The PSP had significant working-class membership, but was mired in the Stalinist policy of Popular Fronts with “progressive” bourgeois parties. Maintaining those alliances meant limiting workers’ economic demands — making the J26M strategy of armed struggle-plus-general strike to seize power anathema.

Batista cunningly provoked strikes in particular sectors at different times, isolating and crushing them with military violence. The first victims were rail workers, then bank workers, textile workers and finally, the big battle against the half-million strong membership of the sugar workers’ union.

The sugar workers fought a desperate struggle. Their 1955 strike was nationwide and total. As the military moved in the workers occupied installations, burned sugar fields, blockaded roads, derailed trains and sabotaged refineries.

The sugar workers were defeated by a combination of death squad murder, mass arrests and betrayal by the CTC bureaucracy.

What lessons did rank-and-file workers and militant activists learn from these defeats? They started sizing up the two competing opposition trends they were encountering: the PSP and the Castro-led J26M. The PSP started losing control of its ranks.

Another important, though minority, trend was the Trotskyist Revolutionary Workers Party (POR), which had important influence in the Guantanamo area —where the J26M based its operations.

POR railway worker Nico Torres Chedebaux joined the J26M early on and became the national coordinator of the movement’s worker branches. He was one of the organisers of the strikes in Guantanamo when the guerrillas landed on The Granma in 1956. Later, he was a leader of the general strike in Oriente Province following the murder of Frank Pais, the leader of the J26M urban underground.

It was at the grassroots level that unity in action was achieved by workers acting in support of the guerrillas, despite their formal party differences.

Cushion goes to great lengths in detailing how the PSP membership adapted to, and then fell in behind the J26M. What he describes is how the Cuban working class came to utilise the Castro current as its political weapon against the dictatorship.

“Many rank-and-file PSP members were coming to recognise the inadequacy of the tactic that the party referred to as ‘la lucha de masas’ (mass struggle),” Cushion writes. “The year 1957 saw the increasing popularity of [the J26M] among rank-and-file PSP members and a willingness to engage in joint action.”

The PSP leaders’ passivity in the face of repression was suicidal for militant workers and the J26M’s line simply won out. The book is littered with examples of cooperation at the local level between the two party’s members, despite the PSP national leadership’s hostility to the armed struggle.

The ability of the Castro current to manoeuvre through the minefield of Cuban politics, with its competing parties ranging from liberal to Stalinist is an outstanding example of revolutionary leadership.
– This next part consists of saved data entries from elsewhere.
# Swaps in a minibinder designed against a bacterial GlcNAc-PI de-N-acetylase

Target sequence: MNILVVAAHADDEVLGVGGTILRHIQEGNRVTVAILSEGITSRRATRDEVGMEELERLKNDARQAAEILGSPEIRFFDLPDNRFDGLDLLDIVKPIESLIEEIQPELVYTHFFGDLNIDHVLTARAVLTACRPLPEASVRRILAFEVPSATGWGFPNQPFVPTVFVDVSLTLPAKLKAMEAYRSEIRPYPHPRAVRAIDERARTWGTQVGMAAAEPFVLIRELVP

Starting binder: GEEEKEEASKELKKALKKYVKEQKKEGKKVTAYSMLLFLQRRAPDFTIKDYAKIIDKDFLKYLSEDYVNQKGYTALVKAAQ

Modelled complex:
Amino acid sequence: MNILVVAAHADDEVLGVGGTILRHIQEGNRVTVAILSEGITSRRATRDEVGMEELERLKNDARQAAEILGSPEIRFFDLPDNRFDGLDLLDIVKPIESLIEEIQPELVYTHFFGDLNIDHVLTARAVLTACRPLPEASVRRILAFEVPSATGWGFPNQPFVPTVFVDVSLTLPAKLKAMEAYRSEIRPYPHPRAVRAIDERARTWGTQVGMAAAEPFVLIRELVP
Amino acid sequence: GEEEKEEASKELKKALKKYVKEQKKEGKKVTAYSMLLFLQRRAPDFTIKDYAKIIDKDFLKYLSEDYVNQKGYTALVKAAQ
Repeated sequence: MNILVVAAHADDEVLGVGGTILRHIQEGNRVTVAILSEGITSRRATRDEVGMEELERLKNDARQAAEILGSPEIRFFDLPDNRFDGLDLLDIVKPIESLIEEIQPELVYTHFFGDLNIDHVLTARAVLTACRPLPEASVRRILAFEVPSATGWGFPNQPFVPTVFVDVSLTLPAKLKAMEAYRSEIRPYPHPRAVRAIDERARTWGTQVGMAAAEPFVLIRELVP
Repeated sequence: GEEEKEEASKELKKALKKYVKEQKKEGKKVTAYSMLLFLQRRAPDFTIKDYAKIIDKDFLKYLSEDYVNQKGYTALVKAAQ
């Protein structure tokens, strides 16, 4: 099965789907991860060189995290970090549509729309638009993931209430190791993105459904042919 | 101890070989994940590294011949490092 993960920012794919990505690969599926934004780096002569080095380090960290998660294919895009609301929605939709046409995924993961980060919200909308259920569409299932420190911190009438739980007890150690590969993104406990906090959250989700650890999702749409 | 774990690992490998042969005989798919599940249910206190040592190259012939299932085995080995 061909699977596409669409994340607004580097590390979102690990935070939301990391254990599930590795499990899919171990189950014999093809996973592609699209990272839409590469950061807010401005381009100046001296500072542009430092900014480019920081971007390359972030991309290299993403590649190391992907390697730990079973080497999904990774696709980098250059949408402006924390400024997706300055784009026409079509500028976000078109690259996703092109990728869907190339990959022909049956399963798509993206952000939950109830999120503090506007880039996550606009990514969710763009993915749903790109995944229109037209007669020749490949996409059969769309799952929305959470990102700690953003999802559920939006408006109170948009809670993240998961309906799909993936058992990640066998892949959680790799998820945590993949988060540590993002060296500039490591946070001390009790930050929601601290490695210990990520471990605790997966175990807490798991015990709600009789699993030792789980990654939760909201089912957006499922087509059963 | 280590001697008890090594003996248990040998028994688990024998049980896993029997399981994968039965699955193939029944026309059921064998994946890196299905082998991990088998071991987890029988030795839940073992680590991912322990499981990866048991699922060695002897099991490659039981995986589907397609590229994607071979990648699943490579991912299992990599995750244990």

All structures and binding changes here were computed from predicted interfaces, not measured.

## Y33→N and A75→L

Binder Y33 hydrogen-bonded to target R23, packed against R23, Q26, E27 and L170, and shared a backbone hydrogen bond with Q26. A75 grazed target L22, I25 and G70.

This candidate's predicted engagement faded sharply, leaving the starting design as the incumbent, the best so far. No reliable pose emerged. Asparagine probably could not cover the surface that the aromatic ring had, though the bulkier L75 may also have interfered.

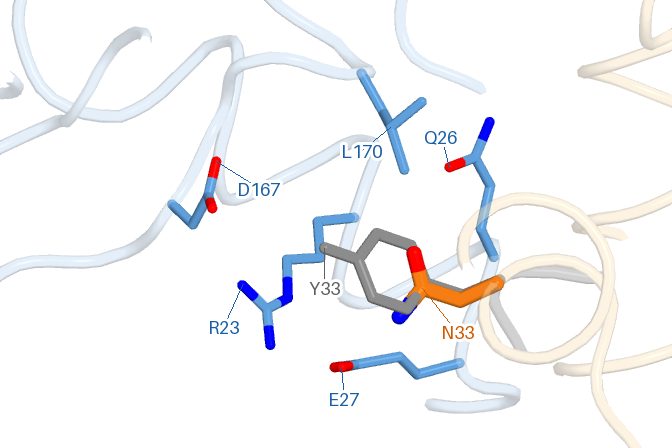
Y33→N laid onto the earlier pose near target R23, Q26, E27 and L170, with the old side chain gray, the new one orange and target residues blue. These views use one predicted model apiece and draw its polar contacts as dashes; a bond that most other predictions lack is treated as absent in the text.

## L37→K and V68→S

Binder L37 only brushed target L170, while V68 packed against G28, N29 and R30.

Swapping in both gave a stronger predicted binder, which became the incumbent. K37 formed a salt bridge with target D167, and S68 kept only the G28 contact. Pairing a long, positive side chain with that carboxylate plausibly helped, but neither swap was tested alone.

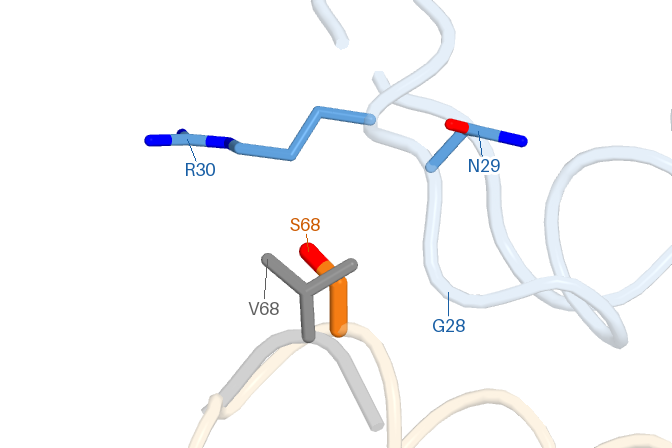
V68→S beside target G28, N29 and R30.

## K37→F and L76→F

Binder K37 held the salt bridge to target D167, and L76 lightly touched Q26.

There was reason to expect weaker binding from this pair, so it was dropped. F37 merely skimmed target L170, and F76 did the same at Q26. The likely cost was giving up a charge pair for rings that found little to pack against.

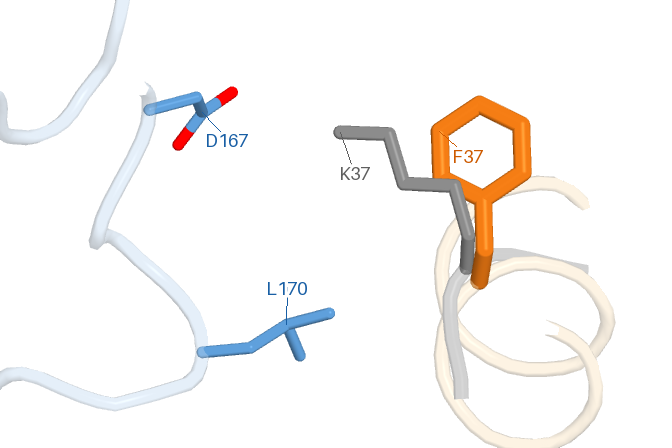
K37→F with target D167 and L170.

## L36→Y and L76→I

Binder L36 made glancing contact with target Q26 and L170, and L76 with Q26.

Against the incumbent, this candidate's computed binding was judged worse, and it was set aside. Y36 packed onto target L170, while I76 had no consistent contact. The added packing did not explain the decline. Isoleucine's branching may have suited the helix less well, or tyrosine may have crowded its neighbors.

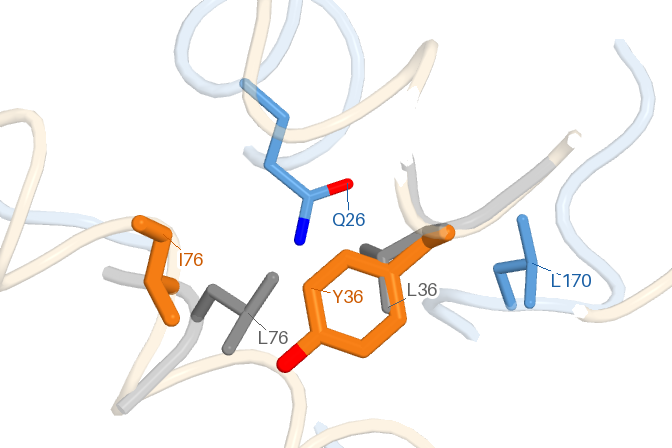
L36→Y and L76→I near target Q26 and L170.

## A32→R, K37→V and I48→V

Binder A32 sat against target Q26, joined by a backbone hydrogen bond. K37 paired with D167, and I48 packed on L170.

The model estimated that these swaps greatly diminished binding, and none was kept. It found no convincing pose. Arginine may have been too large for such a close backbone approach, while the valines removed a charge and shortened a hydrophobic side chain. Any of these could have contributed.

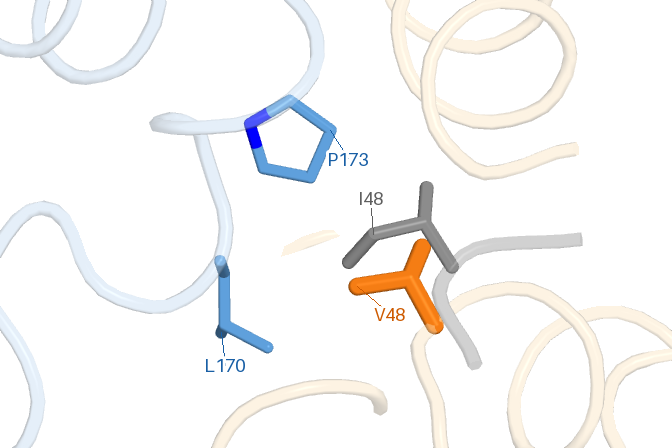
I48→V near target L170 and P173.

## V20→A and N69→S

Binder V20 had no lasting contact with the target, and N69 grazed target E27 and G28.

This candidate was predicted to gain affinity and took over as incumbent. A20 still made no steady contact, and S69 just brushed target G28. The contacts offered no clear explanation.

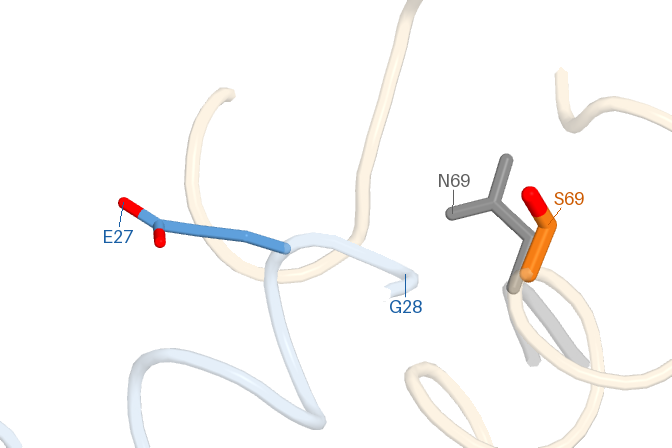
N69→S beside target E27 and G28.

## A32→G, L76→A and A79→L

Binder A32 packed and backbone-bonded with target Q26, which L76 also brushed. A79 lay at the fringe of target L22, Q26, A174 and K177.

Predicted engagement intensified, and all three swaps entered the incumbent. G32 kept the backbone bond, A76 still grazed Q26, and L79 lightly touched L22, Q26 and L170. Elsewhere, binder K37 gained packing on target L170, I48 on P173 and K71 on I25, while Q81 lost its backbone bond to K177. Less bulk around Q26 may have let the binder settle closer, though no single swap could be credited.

Neutralising the PSP’s influence among workers and then politically forcing the PSP to formally support the revolution — just two months before the victory — is the “back story” of the Cuban victory.

The formal support of the PSP was essential, Cushion writes, in “maintaining and building a level of working class discontent that responded so overwhelmingly to Castro’s call for a general strike in January 1959”.

The PSP leaders were never a reliable part of the revolution. Following the victory, they happily folded their party into the J26M to form the Communist Party of Cuba — and promptly used classic Stalinist methods to attempt to take it over.

That led to two political crises in the 1960s, through which the Stalinists were firmly defeated.

Cushion’s book is a sterling example of how to write history. He parses a huge amount of material into an exciting narrative of the Cuban working class revolt. By doing so, he illustrates general lessons for leading revolutions.

The J26M current demonstrated to the Cuban working class the relevance of its strategy. It engaged in all levels of political machinations to advance its cause, while keeping its independence. Working people turned to the revolutionaries to survive and in a dialectical relationship they propelled the J26M to power.

That dialectical relationship continued after January 1, 1959 and was the catalyst for the revolution’s socialist unfolding.